During World War I, Loomis directed ballistic research at Aberdeen Proving Ground. After the war, he and his brother-in-law developed the idea of holding companies for electric utilities. The two converted most of their holdings to long-term Treasury bonds just before the 1929 stock market crash, and as a result, earned an estimated $50 million during the Depression.

Loomis created a laboratory in an old castle-like home in Tuxedo Park, N.J., a walled enclave 40 miles outside New York City that was home to Rockefellers, Morgans, and Vanderbilts. This private laboratory became one of the country's leading facilities for basic science research.

During World War II, Loomis chaired a committee charged with developing more accurate radar. He closed the Tuxedo Park lab and built up the MIT Radiation Laboratory.

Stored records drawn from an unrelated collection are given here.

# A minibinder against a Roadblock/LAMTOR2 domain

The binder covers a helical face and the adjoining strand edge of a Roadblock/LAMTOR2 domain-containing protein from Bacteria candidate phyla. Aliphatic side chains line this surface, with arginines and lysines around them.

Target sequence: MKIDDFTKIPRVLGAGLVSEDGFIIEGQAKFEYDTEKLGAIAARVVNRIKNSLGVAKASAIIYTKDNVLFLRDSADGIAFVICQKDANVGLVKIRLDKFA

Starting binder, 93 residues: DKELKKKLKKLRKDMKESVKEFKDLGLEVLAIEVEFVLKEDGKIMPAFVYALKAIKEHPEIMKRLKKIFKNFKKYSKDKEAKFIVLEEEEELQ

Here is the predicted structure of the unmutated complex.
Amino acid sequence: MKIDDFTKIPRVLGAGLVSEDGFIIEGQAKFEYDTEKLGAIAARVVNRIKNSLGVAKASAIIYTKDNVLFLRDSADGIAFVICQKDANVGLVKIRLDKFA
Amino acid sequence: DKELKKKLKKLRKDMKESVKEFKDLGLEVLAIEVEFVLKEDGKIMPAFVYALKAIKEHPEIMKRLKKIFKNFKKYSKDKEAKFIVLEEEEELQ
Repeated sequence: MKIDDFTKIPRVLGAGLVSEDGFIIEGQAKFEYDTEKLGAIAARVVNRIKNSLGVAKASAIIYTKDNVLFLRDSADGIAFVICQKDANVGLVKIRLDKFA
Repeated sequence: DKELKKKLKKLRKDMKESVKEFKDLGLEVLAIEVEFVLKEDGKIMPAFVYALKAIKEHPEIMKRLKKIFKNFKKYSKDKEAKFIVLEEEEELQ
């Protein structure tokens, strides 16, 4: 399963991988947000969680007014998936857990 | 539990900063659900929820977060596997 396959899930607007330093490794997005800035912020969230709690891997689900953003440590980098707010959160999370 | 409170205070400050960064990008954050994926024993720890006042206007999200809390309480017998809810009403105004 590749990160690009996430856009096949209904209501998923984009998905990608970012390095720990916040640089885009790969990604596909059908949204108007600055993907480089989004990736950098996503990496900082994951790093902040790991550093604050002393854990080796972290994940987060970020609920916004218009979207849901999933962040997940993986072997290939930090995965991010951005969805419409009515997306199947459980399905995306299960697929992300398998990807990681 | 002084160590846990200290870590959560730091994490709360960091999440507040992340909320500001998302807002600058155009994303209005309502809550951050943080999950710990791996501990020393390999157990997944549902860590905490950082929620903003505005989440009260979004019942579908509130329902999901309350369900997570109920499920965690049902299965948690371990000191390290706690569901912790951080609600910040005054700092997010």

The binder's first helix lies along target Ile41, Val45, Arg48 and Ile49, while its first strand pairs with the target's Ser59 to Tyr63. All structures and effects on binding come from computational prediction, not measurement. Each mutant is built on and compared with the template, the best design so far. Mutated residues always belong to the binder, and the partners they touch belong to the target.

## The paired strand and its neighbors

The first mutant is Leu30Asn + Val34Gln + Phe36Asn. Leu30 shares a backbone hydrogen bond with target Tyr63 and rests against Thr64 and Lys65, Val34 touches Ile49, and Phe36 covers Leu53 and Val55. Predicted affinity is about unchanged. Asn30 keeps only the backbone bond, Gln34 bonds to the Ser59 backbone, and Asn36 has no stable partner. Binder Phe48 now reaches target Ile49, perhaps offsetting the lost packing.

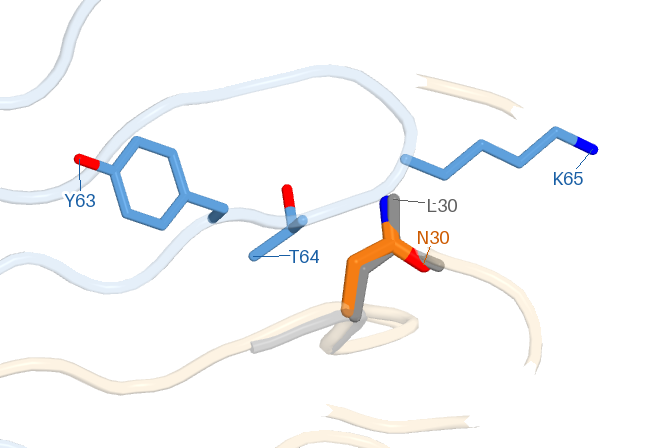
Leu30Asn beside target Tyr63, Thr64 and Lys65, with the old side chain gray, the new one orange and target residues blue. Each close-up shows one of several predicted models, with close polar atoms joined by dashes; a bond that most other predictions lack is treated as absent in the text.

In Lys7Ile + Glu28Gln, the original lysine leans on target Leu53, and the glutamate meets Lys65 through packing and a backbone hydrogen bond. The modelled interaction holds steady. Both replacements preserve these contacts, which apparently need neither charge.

Much has been written about Los Alamos and the atomic bomb, but there have been few popular accounts of the monumental work done by the MIT RAD Lab. Loomis single-handedly turned it into a production facility, with deliveries of 2,000 radar sets per month for military applications. Loomis himself helped in several major advances, including designing the LORAN system for long-range navigation that is still the standard microwave-based navigational tool.

Tuxedo Park provides a compelling account of the secrecy, intrigue, failures and successes surrounding the development of radar. Ultimately, Loomis and his laboratory designed and delivered radar systems that could accurately locate enemy aircraft and submarines, and guide Allied bombers in nighttime missions and landings, leading to the ultimate RAD Lab accolade: "Radar won the war; the atom bomb ended it."

Loomis was also involved at the beginning of the Manhattan Project, helping to fund Ernest Lawrence's cyclotron project and Enrico Fermi's chain-reaction studies.

Loomis' reputation suffered from the scandal of his divorce from his ill wife and subsequent marriage to a close friend's former wife. But, as Conant points out, the scandal is not why Loomis' story has been marginalized. He was one of the last of the "gentleman scientists," averse to bragging. Here was a man rich enough to have owned Hilton Head Island and important enough to count most of the world's leading scientists as colleagues and friends, but reluctant to take any credit for what he had done. Conant has done a notable job in giving him his due.

 

Richard Di Dio teaches mathematics and computer science at La Salle University.